DOOM, le jeu de tir original créé en 1993 par les jeunes talents d’id Software, est souvent cité comme l’un des jeux vidéo les plus influents de tous les temps. The Washington Post, l’un des journaux les plus prestigieux du pays, l’a toutefois élevé à un niveau encore supérieur en sélectionnant DOOM parmi les 25 œuvres les plus influentes de la culture américaine, représentant le sommet absolu de son époque.
Établie afin de célébrer le 250e anniversaire des États-Unis d’Amérique, la liste couvre un spectre extrêmement large, allant de Common Sense de Thomas Paine au Star-Spangled Banner, en passant par Narrative of the Life of Frederick Douglass, an American Slave, le Battle Hymn of the Republic, les jeans Levi’s, Mickey Mouse et les enregistrements du légendaire musicien de blues Robert Johnson.
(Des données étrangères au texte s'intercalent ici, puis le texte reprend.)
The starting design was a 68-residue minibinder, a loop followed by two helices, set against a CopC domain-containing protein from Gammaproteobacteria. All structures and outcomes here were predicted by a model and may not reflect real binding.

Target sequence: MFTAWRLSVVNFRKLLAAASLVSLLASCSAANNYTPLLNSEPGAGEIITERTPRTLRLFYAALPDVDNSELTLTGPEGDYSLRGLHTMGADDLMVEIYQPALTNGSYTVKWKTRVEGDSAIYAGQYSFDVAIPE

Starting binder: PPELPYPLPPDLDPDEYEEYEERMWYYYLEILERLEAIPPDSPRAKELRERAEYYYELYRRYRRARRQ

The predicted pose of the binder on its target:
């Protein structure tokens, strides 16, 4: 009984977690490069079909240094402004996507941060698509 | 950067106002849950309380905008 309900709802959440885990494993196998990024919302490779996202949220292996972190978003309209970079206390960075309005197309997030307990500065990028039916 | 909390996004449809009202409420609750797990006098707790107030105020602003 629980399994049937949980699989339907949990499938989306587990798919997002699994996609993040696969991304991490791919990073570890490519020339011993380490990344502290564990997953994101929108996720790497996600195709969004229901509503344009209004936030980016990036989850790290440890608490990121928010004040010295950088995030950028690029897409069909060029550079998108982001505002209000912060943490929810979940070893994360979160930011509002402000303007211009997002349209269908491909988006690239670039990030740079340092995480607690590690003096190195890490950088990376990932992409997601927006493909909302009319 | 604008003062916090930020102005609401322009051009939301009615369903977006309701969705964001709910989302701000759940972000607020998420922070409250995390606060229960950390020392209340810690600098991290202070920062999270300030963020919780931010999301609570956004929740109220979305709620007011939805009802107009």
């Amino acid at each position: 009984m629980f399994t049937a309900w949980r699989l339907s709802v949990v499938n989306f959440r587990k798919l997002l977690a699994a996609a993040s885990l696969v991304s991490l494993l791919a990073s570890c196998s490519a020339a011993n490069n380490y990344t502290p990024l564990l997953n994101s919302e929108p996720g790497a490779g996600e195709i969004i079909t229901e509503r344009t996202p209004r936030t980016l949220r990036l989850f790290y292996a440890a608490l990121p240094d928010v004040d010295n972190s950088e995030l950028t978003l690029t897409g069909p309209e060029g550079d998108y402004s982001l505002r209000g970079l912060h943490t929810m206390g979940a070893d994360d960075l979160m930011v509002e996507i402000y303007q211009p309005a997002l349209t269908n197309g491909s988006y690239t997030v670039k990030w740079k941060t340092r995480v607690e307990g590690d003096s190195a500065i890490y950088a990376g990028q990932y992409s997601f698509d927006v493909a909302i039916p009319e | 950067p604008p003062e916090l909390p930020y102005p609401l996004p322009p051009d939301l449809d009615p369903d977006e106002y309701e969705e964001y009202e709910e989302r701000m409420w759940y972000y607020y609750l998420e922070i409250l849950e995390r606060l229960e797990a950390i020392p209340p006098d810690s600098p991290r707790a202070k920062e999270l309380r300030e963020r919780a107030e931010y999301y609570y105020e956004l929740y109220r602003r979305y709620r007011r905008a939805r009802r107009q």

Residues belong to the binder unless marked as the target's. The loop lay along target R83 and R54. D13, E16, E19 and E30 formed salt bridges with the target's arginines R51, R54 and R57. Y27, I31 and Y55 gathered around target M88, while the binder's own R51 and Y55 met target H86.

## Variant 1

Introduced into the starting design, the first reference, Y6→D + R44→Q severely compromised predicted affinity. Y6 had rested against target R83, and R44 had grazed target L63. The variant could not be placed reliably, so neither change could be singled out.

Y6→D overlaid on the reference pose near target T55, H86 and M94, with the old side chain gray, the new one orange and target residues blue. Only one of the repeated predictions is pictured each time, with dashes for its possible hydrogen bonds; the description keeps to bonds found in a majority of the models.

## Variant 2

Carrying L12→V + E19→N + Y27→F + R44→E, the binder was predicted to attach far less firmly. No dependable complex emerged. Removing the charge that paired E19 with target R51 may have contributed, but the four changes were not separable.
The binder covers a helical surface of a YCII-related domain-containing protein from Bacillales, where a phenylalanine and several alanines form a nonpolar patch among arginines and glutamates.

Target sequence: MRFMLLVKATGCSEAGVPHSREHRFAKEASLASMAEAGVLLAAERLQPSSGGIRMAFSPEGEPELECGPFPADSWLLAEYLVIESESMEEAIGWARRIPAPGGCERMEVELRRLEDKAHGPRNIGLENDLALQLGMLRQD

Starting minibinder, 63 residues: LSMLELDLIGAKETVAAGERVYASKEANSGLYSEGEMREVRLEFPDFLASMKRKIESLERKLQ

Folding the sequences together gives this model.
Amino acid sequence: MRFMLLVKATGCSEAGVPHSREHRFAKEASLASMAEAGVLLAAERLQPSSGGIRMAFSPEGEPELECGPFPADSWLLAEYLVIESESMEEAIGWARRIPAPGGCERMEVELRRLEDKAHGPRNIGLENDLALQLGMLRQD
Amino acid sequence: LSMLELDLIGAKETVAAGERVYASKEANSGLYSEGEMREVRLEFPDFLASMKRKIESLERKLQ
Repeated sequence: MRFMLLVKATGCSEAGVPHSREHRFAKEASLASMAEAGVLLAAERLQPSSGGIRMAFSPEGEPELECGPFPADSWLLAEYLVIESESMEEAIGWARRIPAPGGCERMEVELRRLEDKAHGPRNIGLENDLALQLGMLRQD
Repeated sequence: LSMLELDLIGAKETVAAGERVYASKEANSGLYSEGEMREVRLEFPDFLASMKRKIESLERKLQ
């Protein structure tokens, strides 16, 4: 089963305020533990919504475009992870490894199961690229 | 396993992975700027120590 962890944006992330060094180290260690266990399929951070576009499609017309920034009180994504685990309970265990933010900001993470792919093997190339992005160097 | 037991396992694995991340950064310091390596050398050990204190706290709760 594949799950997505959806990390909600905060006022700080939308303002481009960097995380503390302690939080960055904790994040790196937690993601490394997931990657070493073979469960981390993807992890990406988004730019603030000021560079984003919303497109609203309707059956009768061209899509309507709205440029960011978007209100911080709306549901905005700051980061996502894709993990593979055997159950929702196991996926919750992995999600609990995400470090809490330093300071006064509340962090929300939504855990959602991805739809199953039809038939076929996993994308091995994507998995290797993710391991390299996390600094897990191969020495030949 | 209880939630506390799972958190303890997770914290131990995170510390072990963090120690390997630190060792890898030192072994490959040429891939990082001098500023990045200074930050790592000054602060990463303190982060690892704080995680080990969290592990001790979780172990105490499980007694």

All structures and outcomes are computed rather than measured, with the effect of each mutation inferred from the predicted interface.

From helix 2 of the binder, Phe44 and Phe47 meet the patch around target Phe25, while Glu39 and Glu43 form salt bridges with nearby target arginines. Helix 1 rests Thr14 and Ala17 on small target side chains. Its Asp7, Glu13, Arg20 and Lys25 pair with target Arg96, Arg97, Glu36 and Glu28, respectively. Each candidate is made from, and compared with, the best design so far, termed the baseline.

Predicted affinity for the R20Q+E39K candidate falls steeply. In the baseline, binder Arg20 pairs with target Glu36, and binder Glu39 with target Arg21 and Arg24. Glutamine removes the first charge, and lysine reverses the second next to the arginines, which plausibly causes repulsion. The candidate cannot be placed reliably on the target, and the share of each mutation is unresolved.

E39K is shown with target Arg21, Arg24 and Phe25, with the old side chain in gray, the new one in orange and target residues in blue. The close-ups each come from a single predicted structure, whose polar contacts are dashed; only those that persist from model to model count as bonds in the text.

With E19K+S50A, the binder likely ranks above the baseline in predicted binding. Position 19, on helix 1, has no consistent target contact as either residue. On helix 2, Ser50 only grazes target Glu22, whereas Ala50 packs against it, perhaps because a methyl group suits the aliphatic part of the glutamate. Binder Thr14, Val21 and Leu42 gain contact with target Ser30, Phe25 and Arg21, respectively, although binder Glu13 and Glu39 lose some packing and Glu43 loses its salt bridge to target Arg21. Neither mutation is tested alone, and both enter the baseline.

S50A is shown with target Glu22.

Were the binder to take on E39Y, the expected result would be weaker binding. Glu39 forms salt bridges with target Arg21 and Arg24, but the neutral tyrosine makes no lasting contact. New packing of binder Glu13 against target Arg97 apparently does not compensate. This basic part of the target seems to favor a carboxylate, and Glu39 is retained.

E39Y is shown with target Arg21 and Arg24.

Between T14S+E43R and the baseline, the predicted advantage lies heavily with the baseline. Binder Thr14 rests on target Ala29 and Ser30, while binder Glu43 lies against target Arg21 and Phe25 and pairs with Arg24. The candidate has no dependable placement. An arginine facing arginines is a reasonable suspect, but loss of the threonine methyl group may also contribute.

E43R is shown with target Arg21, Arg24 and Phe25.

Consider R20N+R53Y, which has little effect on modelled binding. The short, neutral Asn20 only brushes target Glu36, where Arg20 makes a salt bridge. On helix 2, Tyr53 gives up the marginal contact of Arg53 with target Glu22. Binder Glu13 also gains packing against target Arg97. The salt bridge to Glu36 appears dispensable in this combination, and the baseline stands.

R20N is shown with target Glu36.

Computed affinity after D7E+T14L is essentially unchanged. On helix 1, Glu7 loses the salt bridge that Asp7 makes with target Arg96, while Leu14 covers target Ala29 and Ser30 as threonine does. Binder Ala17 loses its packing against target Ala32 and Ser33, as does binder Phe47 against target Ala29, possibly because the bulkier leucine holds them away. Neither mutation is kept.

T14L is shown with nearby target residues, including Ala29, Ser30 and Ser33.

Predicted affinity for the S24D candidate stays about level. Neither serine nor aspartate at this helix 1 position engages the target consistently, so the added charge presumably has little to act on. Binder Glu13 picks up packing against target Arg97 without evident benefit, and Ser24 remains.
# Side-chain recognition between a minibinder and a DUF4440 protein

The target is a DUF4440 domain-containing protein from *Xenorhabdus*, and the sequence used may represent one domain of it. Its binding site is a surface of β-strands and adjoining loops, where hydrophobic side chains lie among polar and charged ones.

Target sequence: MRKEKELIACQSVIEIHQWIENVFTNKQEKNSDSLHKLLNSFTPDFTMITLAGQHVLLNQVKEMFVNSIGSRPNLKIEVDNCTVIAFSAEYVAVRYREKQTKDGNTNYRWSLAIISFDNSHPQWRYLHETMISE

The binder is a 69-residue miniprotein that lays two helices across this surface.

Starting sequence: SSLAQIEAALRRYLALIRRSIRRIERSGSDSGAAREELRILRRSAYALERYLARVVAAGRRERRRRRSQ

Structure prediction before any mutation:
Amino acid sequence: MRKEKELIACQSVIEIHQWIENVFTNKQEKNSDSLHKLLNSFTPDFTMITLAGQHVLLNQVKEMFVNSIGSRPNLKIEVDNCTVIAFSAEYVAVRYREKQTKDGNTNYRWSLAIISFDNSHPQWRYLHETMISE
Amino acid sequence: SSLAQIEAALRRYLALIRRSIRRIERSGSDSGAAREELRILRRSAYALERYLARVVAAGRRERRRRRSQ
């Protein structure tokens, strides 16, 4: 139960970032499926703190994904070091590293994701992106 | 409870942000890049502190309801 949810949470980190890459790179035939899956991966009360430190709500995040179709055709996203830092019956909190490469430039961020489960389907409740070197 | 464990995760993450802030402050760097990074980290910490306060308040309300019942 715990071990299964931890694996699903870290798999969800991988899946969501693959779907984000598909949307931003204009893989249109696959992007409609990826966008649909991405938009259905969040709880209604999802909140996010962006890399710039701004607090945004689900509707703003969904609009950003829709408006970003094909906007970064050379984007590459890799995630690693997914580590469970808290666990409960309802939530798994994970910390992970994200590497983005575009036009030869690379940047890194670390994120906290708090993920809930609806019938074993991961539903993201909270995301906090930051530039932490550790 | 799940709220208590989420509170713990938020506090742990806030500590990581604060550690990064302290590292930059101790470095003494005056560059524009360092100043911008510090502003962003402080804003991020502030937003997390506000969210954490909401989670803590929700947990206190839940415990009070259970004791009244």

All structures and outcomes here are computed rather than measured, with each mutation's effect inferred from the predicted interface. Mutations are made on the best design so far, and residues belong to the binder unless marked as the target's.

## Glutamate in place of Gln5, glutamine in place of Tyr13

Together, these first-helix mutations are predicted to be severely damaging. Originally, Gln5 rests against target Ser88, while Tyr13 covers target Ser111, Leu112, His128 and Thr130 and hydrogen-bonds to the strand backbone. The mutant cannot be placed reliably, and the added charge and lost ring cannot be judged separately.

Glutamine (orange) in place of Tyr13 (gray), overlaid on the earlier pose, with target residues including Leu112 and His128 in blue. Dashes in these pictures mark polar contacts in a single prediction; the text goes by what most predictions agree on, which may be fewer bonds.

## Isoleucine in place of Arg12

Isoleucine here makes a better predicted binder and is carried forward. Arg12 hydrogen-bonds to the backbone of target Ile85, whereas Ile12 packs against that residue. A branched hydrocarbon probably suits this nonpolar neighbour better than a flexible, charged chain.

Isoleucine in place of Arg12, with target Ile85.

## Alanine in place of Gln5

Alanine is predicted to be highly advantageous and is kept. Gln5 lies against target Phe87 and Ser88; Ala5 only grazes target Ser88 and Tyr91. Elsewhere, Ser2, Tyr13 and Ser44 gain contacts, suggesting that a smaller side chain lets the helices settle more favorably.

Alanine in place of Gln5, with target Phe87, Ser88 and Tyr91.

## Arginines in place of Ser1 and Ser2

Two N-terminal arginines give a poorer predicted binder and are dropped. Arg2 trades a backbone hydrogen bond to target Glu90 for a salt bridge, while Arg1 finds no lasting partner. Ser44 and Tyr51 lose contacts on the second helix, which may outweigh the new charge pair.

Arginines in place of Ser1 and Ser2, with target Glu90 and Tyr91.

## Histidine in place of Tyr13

La sélection désigne l’œuvre la plus importante de chaque décennie, accompagnée de plusieurs mentions honorables. La période allant de 1986 à 1995 est représentée par DOOM, qui a devancé des concurrents célèbres comme le roman The Joy Luck Club d’Amy Tan, le film Do the Right Thing de Spike Lee, Les Simpson, Seinfeld et l’émission de téléréalité de MTV The Real World.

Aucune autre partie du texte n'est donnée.